Your task » Set each record down exactly, excluding all images.

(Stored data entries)
== Segment start ==
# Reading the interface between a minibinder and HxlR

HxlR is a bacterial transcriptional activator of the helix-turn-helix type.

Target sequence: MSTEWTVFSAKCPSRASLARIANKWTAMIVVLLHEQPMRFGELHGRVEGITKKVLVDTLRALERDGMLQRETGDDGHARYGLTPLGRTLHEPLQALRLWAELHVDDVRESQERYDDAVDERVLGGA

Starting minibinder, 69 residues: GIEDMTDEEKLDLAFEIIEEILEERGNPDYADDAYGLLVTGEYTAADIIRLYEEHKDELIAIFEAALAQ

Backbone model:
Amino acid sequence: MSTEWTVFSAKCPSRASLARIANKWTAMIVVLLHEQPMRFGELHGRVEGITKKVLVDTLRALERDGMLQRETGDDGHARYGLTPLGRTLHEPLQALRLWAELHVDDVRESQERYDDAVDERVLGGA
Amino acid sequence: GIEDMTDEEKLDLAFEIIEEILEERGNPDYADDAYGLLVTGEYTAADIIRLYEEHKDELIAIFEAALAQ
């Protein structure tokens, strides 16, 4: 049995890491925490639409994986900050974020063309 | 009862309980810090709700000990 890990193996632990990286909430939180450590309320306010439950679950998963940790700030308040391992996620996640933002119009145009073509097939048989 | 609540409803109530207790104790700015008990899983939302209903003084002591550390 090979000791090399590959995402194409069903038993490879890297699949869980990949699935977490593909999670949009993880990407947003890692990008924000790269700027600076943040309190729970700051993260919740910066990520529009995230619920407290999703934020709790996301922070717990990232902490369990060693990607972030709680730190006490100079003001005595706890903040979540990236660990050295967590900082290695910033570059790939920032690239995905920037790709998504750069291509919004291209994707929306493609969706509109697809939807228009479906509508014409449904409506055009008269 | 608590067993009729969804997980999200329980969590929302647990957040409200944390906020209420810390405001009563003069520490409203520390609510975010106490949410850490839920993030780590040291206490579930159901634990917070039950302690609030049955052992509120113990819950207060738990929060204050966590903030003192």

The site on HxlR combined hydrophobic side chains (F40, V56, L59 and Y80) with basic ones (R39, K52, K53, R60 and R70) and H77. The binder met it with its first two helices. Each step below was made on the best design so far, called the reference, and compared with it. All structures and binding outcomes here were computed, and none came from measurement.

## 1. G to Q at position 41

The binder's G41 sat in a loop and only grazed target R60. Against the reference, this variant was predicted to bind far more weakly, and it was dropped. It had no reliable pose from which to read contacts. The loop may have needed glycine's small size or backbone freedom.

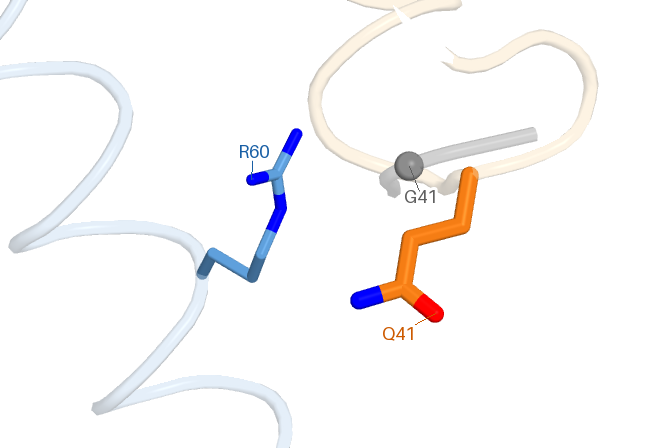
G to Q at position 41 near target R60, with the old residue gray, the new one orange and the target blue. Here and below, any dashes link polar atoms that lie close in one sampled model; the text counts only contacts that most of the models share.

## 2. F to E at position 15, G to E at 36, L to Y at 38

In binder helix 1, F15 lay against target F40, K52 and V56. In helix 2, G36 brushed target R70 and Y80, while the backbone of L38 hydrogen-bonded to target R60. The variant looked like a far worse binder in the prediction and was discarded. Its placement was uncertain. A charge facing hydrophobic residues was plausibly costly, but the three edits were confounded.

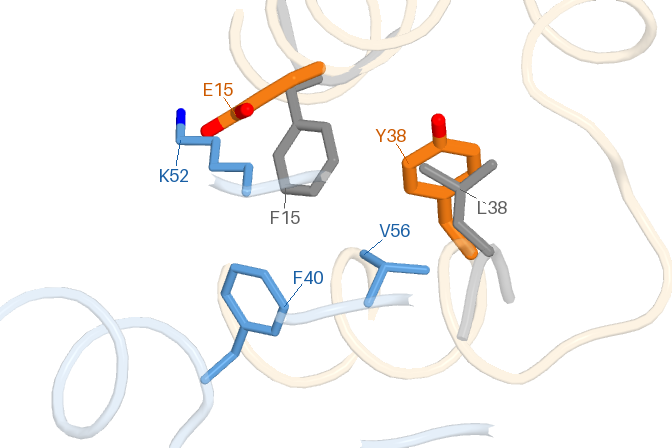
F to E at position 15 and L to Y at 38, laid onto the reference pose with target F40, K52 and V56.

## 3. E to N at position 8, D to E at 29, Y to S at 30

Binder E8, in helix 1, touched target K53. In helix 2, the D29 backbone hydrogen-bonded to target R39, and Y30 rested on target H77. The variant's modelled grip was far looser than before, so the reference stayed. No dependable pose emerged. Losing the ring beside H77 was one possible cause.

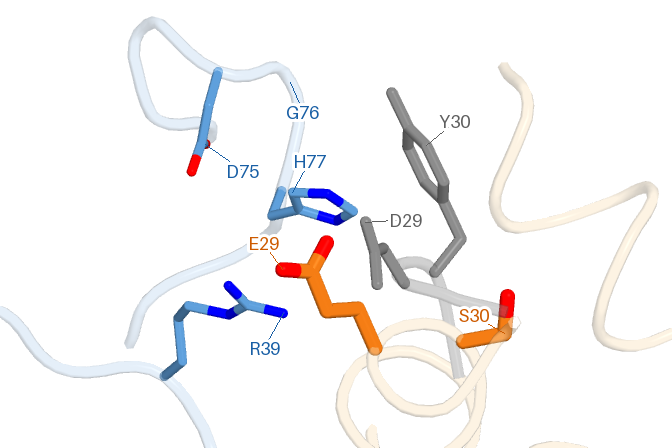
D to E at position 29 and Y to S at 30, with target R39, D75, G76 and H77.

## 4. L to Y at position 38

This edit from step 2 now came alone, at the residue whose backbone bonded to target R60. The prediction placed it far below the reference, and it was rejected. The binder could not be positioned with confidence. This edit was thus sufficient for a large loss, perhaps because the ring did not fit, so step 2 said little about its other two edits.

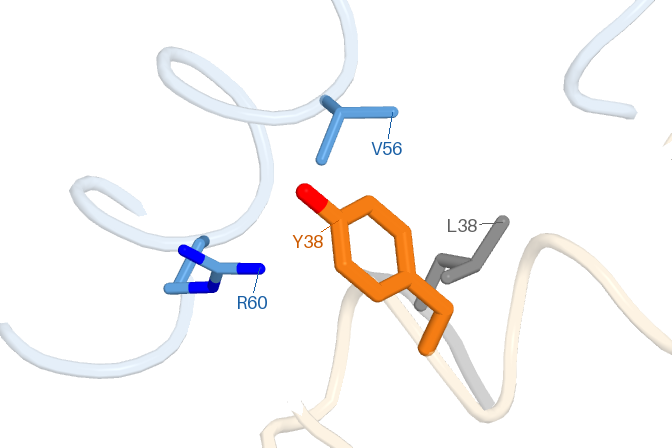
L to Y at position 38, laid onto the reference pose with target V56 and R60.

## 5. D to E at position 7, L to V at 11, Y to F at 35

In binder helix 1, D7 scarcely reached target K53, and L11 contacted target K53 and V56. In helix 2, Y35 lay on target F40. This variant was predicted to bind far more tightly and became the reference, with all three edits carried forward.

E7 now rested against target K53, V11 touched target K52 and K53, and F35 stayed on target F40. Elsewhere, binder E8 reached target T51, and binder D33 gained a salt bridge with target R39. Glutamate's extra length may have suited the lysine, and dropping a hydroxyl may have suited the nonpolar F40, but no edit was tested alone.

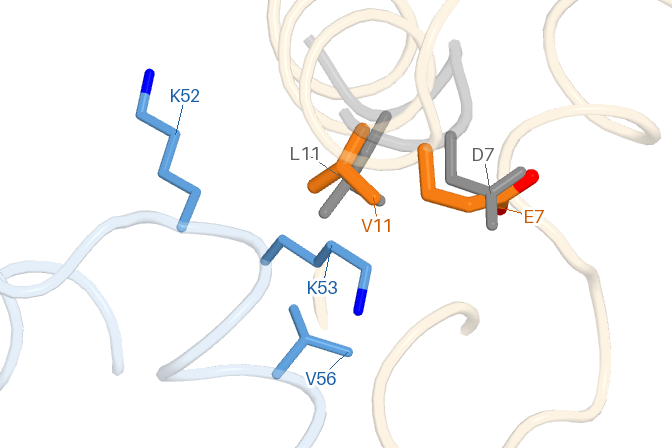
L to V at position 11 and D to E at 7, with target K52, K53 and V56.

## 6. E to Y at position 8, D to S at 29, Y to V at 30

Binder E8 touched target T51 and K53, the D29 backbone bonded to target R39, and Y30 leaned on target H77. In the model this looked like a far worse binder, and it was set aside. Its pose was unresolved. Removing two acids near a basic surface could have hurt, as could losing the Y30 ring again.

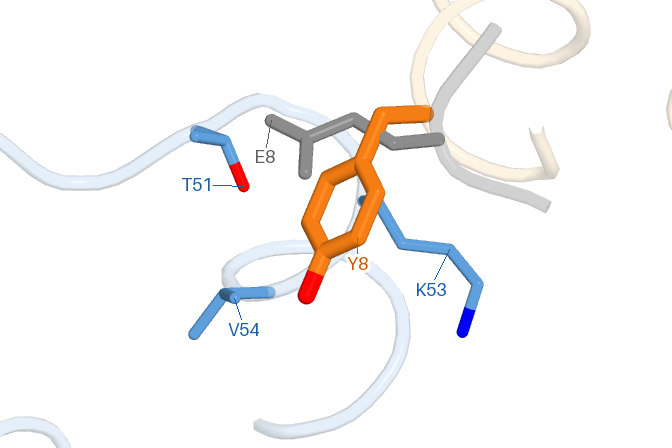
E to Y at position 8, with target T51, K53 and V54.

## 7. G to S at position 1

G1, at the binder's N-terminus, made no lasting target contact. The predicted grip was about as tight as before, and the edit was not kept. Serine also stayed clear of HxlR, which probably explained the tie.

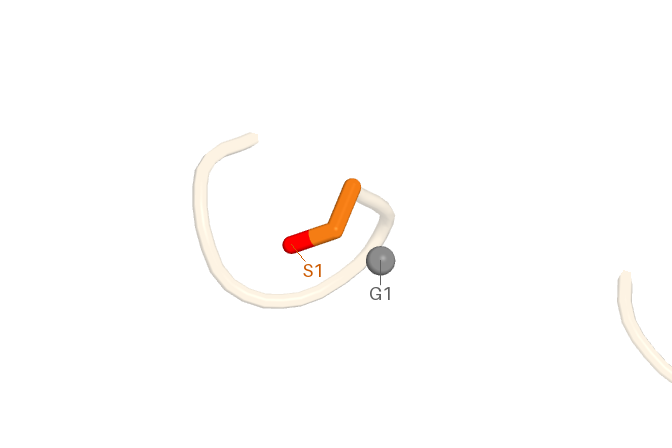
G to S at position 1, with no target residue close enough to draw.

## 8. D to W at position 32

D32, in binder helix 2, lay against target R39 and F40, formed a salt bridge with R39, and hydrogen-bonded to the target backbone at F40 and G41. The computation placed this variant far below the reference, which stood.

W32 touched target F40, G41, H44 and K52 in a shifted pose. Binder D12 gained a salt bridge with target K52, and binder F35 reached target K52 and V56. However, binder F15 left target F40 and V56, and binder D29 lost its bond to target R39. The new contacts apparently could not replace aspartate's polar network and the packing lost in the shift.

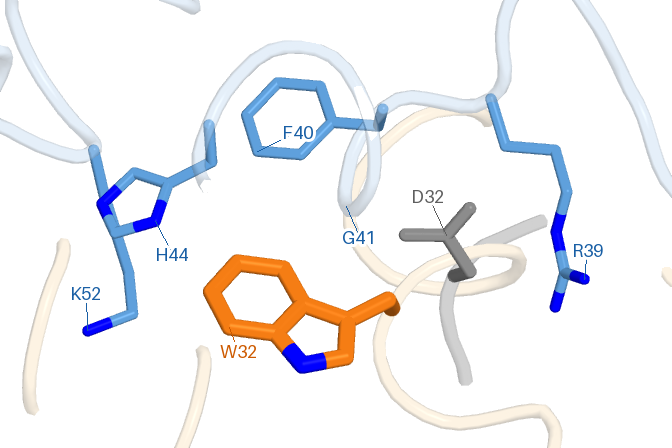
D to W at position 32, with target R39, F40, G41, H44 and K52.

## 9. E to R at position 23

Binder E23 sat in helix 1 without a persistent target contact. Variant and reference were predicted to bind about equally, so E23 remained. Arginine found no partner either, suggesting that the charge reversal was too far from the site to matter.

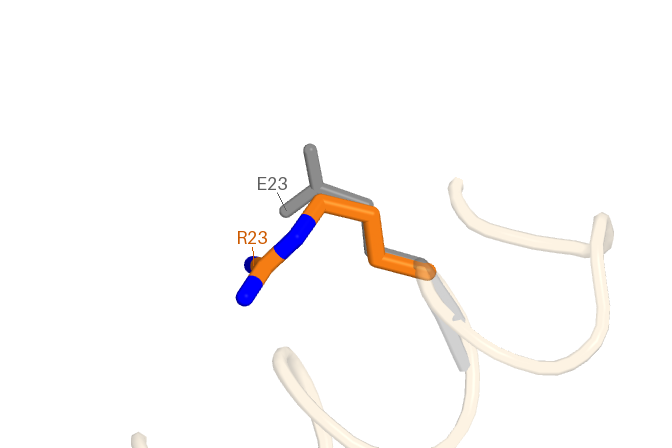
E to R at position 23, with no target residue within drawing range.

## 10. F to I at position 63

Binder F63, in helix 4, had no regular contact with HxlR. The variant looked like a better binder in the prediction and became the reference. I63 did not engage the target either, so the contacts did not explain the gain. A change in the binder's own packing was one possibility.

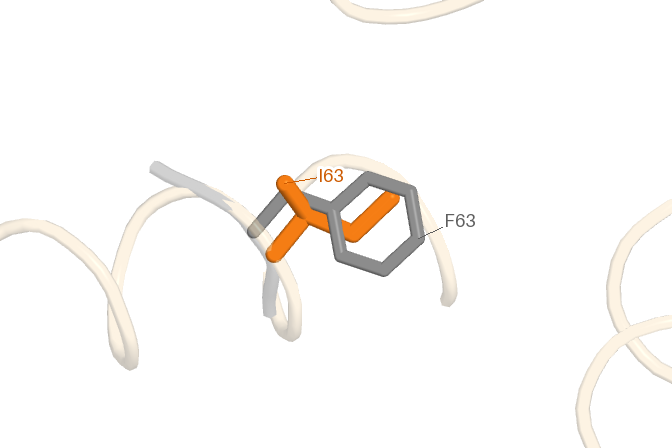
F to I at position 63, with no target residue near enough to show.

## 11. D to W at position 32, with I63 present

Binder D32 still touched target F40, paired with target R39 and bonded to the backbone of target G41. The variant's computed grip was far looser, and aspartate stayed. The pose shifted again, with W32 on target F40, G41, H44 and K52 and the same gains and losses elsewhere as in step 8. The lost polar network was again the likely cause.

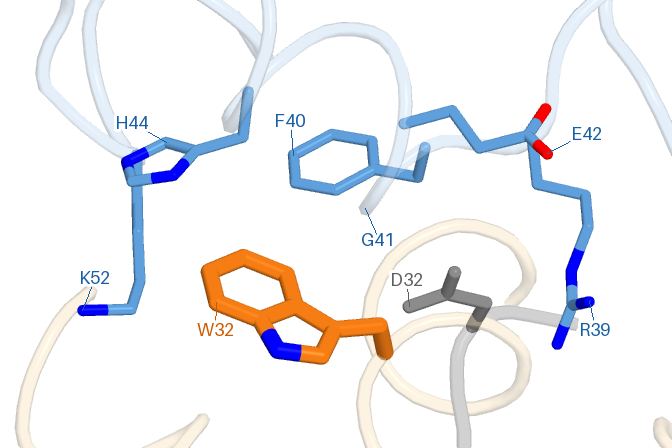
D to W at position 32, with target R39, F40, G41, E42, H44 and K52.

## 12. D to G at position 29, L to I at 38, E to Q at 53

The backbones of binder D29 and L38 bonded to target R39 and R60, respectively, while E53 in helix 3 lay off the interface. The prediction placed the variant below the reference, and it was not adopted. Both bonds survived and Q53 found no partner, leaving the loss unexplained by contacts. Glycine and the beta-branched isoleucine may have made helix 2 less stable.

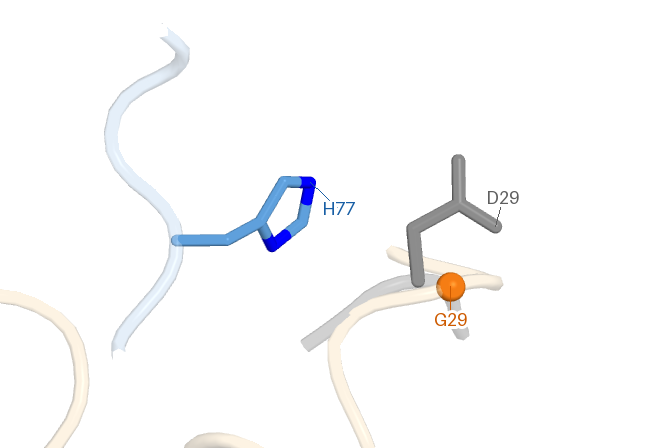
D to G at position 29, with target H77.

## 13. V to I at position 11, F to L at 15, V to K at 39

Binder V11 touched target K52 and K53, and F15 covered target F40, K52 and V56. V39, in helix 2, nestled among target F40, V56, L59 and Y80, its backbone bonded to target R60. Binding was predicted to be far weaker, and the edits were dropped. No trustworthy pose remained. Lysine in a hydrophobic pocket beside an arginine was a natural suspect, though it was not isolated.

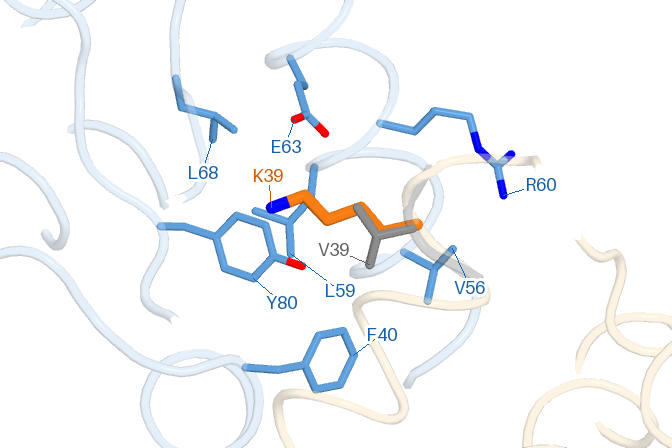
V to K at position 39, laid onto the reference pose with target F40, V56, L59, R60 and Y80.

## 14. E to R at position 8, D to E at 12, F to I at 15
== Segment end ==
Result of the task »
# Reading the interface between a minibinder and HxlR

HxlR is a bacterial transcriptional activator of the helix-turn-helix type.

Target sequence: MSTEWTVFSAKCPSRASLARIANKWTAMIVVLLHEQPMRFGELHGRVEGITKKVLVDTLRALERDGMLQRETGDDGHARYGLTPLGRTLHEPLQALRLWAELHVDDVRESQERYDDAVDERVLGGA

Starting minibinder, 69 residues: GIEDMTDEEKLDLAFEIIEEILEERGNPDYADDAYGLLVTGEYTAADIIRLYEEHKDELIAIFEAALAQ

Backbone model:
Amino acid sequence: MSTEWTVFSAKCPSRASLARIANKWTAMIVVLLHEQPMRFGELHGRVEGITKKVLVDTLRALERDGMLQRETGDDGHARYGLTPLGRTLHEPLQALRLWAELHVDDVRESQERYDDAVDERVLGGA
Amino acid sequence: GIEDMTDEEKLDLAFEIIEEILEERGNPDYADDAYGLLVTGEYTAADIIRLYEEHKDELIAIFEAALAQ
């Protein structure tokens, strides 16, 4: 049995890491925490639409994986900050974020063309 | 009862309980810090709700000990 890990193996632990990286909430939180450590309320306010439950679950998963940790700030308040391992996620996640933002119009145009073509097939048989 | 609540409803109530207790104790700015008990899983939302209903003084002591550390 090979000791090399590959995402194409069903038993490879890297699949869980990949699935977490593909999670949009993880990407947003890692990008924000790269700027600076943040309190729970700051993260919740910066990520529009995230619920407290999703934020709790996301922070717990990232902490369990060693990607972030709680730190006490100079003001005595706890903040979540990236660990050295967590900082290695910033570059790939920032690239995905920037790709998504750069291509919004291209994707929306493609969706509109697809939807228009479906509508014409449904409506055009008269 | 608590067993009729969804997980999200329980969590929302647990957040409200944390906020209420810390405001009563003069520490409203520390609510975010106490949410850490839920993030780590040291206490579930159901634990917070039950302690609030049955052992509120113990819950207060738990929060204050966590903030003192």

The site on HxlR combined hydrophobic side chains (F40, V56, L59 and Y80) with basic ones (R39, K52, K53, R60 and R70) and H77. The binder met it with its first two helices. Each step below was made on the best design so far, called the reference, and compared with it. All structures and binding outcomes here were computed, and none came from measurement.

## 1. G to Q at position 41

The binder's G41 sat in a loop and only grazed target R60. Against the reference, this variant was predicted to bind far more weakly, and it was dropped. It had no reliable pose from which to read contacts. The loop may have needed glycine's small size or backbone freedom.

G to Q at position 41 near target R60, with the old residue gray, the new one orange and the target blue. Here and below, any dashes link polar atoms that lie close in one sampled model; the text counts only contacts that most of the models share.

## 2. F to E at position 15, G to E at 36, L to Y at 38

In binder helix 1, F15 lay against target F40, K52 and V56. In helix 2, G36 brushed target R70 and Y80, while the backbone of L38 hydrogen-bonded to target R60. The variant looked like a far worse binder in the prediction and was discarded. Its placement was uncertain. A charge facing hydrophobic residues was plausibly costly, but the three edits were confounded.

F to E at position 15 and L to Y at 38, laid onto the reference pose with target F40, K52 and V56.

## 3. E to N at position 8, D to E at 29, Y to S at 30

Binder E8, in helix 1, touched target K53. In helix 2, the D29 backbone hydrogen-bonded to target R39, and Y30 rested on target H77. The variant's modelled grip was far looser than before, so the reference stayed. No dependable pose emerged. Losing the ring beside H77 was one possible cause.

D to E at position 29 and Y to S at 30, with target R39, D75, G76 and H77.

## 4. L to Y at position 38

This edit from step 2 now came alone, at the residue whose backbone bonded to target R60. The prediction placed it far below the reference, and it was rejected. The binder could not be positioned with confidence. This edit was thus sufficient for a large loss, perhaps because the ring did not fit, so step 2 said little about its other two edits.

L to Y at position 38, laid onto the reference pose with target V56 and R60.

## 5. D to E at position 7, L to V at 11, Y to F at 35

In binder helix 1, D7 scarcely reached target K53, and L11 contacted target K53 and V56. In helix 2, Y35 lay on target F40. This variant was predicted to bind far more tightly and became the reference, with all three edits carried forward.

E7 now rested against target K53, V11 touched target K52 and K53, and F35 stayed on target F40. Elsewhere, binder E8 reached target T51, and binder D33 gained a salt bridge with target R39. Glutamate's extra length may have suited the lysine, and dropping a hydroxyl may have suited the nonpolar F40, but no edit was tested alone.

L to V at position 11 and D to E at 7, with target K52, K53 and V56.

## 6. E to Y at position 8, D to S at 29, Y to V at 30

Binder E8 touched target T51 and K53, the D29 backbone bonded to target R39, and Y30 leaned on target H77. In the model this looked like a far worse binder, and it was set aside. Its pose was unresolved. Removing two acids near a basic surface could have hurt, as could losing the Y30 ring again.

E to Y at position 8, with target T51, K53 and V54.

## 7. G to S at position 1

G1, at the binder's N-terminus, made no lasting target contact. The predicted grip was about as tight as before, and the edit was not kept. Serine also stayed clear of HxlR, which probably explained the tie.

G to S at position 1, with no target residue close enough to draw.

## 8. D to W at position 32

D32, in binder helix 2, lay against target R39 and F40, formed a salt bridge with R39, and hydrogen-bonded to the target backbone at F40 and G41. The computation placed this variant far below the reference, which stood.

W32 touched target F40, G41, H44 and K52 in a shifted pose. Binder D12 gained a salt bridge with target K52, and binder F35 reached target K52 and V56. However, binder F15 left target F40 and V56, and binder D29 lost its bond to target R39. The new contacts apparently could not replace aspartate's polar network and the packing lost in the shift.

D to W at position 32, with target R39, F40, G41, H44 and K52.

## 9. E to R at position 23

Binder E23 sat in helix 1 without a persistent target contact. Variant and reference were predicted to bind about equally, so E23 remained. Arginine found no partner either, suggesting that the charge reversal was too far from the site to matter.

E to R at position 23, with no target residue within drawing range.

## 10. F to I at position 63

Binder F63, in helix 4, had no regular contact with HxlR. The variant looked like a better binder in the prediction and became the reference. I63 did not engage the target either, so the contacts did not explain the gain. A change in the binder's own packing was one possibility.

F to I at position 63, with no target residue near enough to show.

## 11. D to W at position 32, with I63 present

Binder D32 still touched target F40, paired with target R39 and bonded to the backbone of target G41. The variant's computed grip was far looser, and aspartate stayed. The pose shifted again, with W32 on target F40, G41, H44 and K52 and the same gains and losses elsewhere as in step 8. The lost polar network was again the likely cause.

D to W at position 32, with target R39, F40, G41, E42, H44 and K52.

## 12. D to G at position 29, L to I at 38, E to Q at 53

The backbones of binder D29 and L38 bonded to target R39 and R60, respectively, while E53 in helix 3 lay off the interface. The prediction placed the variant below the reference, and it was not adopted. Both bonds survived and Q53 found no partner, leaving the loss unexplained by contacts. Glycine and the beta-branched isoleucine may have made helix 2 less stable.

D to G at position 29, with target H77.

## 13. V to I at position 11, F to L at 15, V to K at 39

Binder V11 touched target K52 and K53, and F15 covered target F40, K52 and V56. V39, in helix 2, nestled among target F40, V56, L59 and Y80, its backbone bonded to target R60. Binding was predicted to be far weaker, and the edits were dropped. No trustworthy pose remained. Lysine in a hydrophobic pocket beside an arginine was a natural suspect, though it was not isolated.

V to K at position 39, laid onto the reference pose with target F40, V56, L59, R60 and Y80.

## 14. E to R at position 8, D to E at 12, F to I at 15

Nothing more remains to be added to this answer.